◆ Available data ◆
▼
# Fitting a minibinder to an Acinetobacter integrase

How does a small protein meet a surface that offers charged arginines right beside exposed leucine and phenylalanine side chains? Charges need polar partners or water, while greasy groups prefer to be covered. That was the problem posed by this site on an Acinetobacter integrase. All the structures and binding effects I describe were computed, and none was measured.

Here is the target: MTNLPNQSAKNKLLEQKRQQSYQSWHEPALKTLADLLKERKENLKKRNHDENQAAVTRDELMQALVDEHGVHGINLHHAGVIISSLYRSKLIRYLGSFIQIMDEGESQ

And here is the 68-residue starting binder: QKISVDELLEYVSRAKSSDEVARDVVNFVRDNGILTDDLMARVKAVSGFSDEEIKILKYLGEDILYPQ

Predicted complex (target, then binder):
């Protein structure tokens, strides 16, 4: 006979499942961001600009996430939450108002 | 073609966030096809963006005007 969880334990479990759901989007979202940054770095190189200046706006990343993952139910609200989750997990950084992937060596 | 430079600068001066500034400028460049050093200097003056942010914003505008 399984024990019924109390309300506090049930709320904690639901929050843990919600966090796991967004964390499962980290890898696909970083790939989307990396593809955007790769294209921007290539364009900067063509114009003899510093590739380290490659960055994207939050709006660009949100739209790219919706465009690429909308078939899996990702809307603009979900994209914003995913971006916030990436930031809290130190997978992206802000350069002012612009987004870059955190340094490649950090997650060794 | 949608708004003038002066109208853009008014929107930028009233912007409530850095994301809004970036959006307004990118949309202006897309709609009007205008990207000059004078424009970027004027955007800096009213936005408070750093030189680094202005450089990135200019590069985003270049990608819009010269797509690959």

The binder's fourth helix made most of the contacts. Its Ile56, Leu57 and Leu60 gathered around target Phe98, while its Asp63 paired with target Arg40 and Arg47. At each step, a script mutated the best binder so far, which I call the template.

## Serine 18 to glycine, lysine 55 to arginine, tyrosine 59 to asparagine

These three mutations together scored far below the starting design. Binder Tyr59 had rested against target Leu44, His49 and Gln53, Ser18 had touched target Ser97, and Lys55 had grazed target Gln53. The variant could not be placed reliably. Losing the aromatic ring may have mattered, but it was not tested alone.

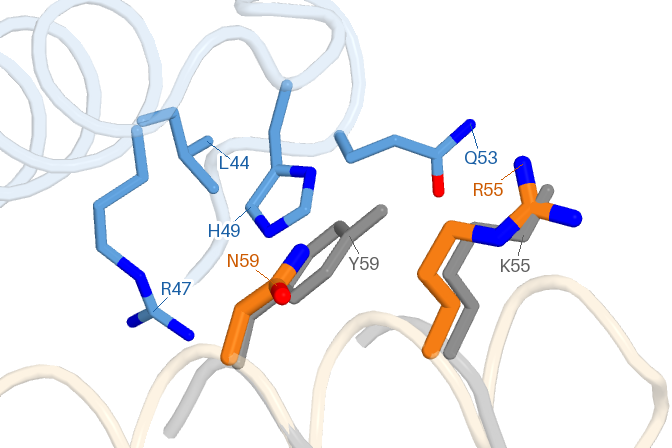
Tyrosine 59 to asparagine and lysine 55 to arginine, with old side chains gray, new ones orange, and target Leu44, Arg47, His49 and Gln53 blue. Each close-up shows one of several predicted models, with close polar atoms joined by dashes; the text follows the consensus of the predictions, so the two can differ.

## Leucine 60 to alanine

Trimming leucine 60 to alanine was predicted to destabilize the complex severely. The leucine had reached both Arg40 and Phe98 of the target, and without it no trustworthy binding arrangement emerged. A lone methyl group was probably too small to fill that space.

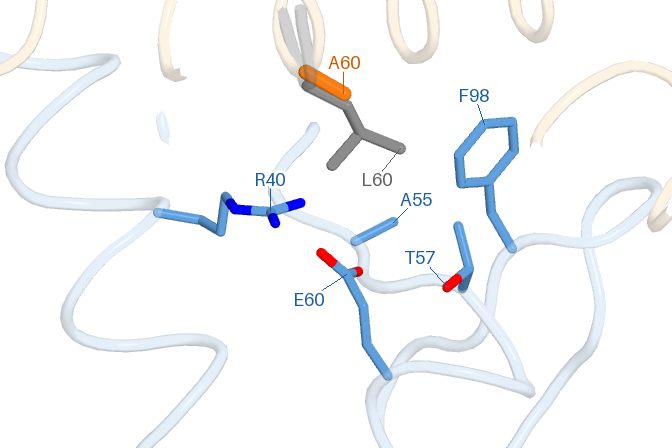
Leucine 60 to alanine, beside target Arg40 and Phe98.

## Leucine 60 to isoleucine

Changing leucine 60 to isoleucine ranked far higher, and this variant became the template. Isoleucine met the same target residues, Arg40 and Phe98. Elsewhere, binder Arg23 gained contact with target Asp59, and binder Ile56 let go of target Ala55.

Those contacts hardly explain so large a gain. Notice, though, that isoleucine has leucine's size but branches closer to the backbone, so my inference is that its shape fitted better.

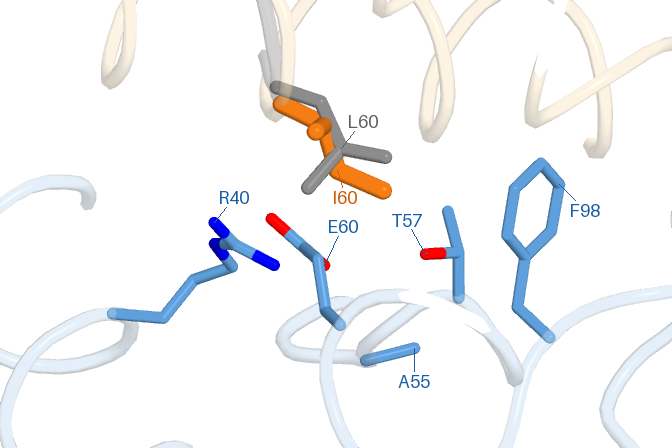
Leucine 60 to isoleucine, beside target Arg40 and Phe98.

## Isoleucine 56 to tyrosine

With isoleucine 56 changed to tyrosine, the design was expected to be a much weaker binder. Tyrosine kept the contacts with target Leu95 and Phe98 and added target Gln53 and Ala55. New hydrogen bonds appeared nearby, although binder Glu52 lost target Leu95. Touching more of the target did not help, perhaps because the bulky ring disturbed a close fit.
▲
◆ Requirement ◆
Above is a listing; print exactly its lines from the one with "Tyrosine 59 to asparagine and" through the one with "## Leucine 60 to alanine", and no other lines.

◆ Answer to the problem ◆
Tyrosine 59 to asparagine and lysine 55 to arginine, with old side chains gray, new ones orange, and target Leu44, Arg47, His49 and Gln53 blue. Each close-up shows one of several predicted models, with close polar atoms joined by dashes; the text follows the consensus of the predictions, so the two can differ.

## Leucine 60 to alanine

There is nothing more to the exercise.